▶ [ACTIVITY]
Take the lines in the listing below from the line with "Round 1 makes" up to and including the line with "R6→K, with the" and set them down exactly, skipping pictures and adding nothing.

*** Opening PROVIDED DATA ***

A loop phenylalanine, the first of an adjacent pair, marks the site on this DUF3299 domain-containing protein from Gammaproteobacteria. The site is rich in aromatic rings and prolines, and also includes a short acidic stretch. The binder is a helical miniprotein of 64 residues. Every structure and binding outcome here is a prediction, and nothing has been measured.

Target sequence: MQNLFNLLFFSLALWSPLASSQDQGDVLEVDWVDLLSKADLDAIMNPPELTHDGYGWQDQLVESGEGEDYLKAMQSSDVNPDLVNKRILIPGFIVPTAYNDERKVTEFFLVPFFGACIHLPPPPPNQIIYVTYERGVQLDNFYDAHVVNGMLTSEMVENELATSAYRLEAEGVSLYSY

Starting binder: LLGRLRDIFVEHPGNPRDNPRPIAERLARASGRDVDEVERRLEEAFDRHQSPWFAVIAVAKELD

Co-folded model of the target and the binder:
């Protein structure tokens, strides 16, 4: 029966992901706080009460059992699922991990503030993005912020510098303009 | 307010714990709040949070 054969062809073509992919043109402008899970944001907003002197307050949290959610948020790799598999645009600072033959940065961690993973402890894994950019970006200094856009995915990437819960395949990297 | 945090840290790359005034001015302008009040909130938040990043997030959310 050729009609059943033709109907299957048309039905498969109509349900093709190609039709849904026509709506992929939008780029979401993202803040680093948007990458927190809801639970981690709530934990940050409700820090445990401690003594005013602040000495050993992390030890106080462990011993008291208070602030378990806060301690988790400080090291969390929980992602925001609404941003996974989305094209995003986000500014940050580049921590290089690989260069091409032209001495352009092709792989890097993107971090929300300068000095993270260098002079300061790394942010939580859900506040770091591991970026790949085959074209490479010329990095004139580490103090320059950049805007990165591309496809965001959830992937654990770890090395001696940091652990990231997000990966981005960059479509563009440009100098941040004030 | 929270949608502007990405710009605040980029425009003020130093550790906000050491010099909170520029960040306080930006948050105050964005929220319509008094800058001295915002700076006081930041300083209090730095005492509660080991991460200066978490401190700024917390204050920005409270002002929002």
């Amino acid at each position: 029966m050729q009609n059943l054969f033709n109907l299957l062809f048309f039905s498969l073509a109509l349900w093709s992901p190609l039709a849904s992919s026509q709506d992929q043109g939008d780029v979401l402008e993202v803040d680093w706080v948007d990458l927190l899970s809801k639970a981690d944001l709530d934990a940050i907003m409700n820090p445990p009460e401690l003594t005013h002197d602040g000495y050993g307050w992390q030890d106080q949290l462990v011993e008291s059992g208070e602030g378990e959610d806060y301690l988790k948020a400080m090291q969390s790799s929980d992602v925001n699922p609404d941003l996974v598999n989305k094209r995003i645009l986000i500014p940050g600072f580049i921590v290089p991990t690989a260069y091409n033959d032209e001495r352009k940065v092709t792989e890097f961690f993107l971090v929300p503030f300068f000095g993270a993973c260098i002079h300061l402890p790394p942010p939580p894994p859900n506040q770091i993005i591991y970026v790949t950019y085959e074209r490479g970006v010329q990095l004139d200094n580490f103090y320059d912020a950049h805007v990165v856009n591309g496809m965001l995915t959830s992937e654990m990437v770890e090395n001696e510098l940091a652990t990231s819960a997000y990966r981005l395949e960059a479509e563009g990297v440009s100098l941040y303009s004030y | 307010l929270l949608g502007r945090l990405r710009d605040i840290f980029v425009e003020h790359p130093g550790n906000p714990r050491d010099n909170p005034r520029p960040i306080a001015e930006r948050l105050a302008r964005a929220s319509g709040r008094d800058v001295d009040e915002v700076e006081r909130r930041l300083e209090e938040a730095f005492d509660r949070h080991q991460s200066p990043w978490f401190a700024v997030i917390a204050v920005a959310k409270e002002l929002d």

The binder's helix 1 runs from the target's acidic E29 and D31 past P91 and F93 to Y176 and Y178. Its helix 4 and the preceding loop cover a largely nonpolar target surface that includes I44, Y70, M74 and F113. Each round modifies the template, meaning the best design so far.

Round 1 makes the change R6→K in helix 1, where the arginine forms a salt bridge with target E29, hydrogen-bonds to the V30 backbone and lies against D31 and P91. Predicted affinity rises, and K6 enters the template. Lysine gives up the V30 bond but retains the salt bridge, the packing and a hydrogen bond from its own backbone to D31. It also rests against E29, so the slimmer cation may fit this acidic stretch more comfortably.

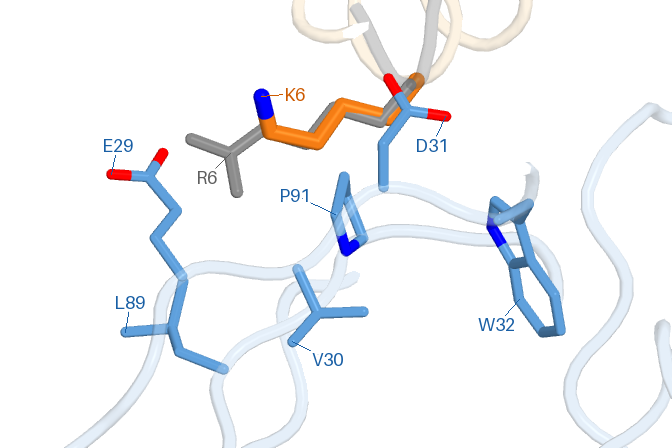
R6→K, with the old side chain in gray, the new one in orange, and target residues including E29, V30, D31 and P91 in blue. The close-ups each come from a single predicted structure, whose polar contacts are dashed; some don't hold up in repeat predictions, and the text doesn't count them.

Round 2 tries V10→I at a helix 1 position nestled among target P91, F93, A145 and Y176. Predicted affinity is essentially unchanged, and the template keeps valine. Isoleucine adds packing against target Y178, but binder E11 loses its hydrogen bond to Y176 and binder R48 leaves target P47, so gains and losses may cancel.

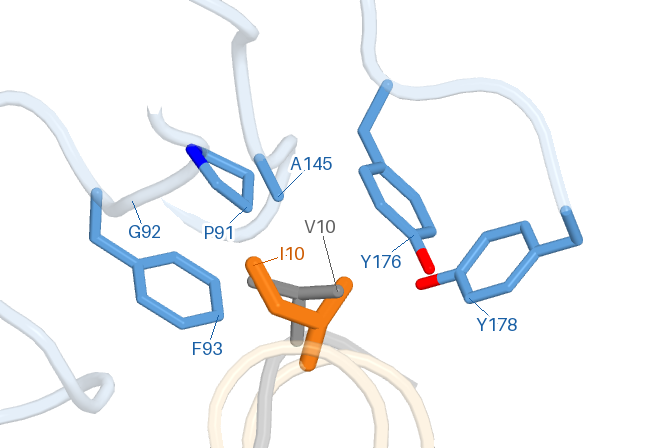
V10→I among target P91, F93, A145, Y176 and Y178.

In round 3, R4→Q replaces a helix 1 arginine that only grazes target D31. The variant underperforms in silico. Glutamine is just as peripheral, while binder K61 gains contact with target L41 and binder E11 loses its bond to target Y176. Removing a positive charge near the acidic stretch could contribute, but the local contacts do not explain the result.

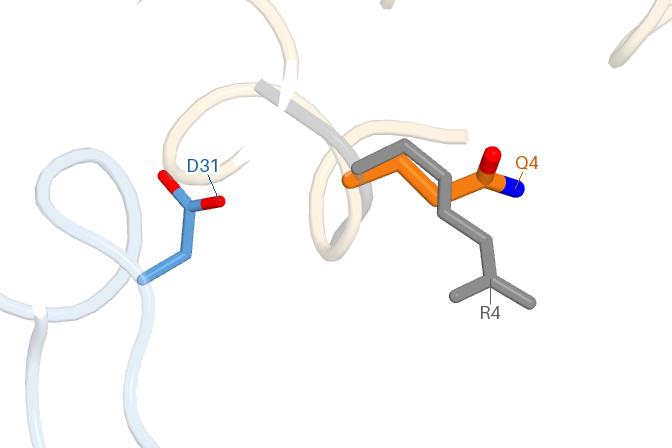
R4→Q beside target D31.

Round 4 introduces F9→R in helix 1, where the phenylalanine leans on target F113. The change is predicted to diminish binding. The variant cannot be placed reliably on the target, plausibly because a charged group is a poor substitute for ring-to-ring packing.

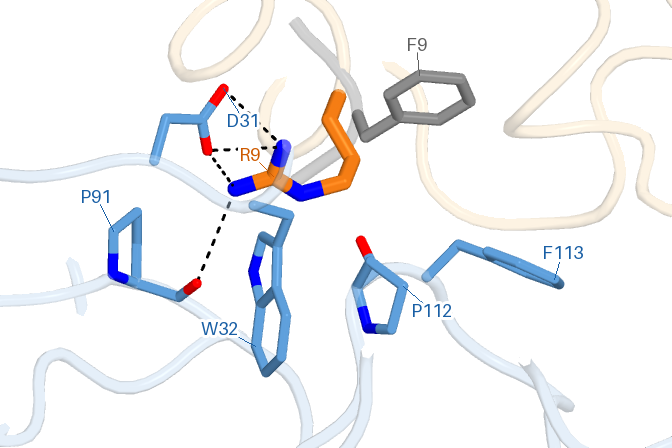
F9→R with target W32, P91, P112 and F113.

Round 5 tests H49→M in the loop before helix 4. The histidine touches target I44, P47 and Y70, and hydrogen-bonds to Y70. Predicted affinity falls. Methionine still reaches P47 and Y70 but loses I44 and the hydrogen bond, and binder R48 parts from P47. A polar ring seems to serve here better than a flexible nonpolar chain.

*** Closing PROVIDED DATA ***

▶ [ANSWER TO THE EXERCISE]
Round 1 makes the change R6→K in helix 1, where the arginine forms a salt bridge with target E29, hydrogen-bonds to the V30 backbone and lies against D31 and P91. Predicted affinity rises, and K6 enters the template. Lysine gives up the V30 bond but retains the salt bridge, the packing and a hydrogen bond from its own backbone to D31. It also rests against E29, so the slimmer cation may fit this acidic stretch more comfortably.

R6→K, with the old side chain in gray, the new one in orange, and target residues including E29, V30, D31 and P91 in blue. The close-ups each come from a single predicted structure, whose polar contacts are dashed; some don't hold up in repeat predictions, and the text doesn't count them.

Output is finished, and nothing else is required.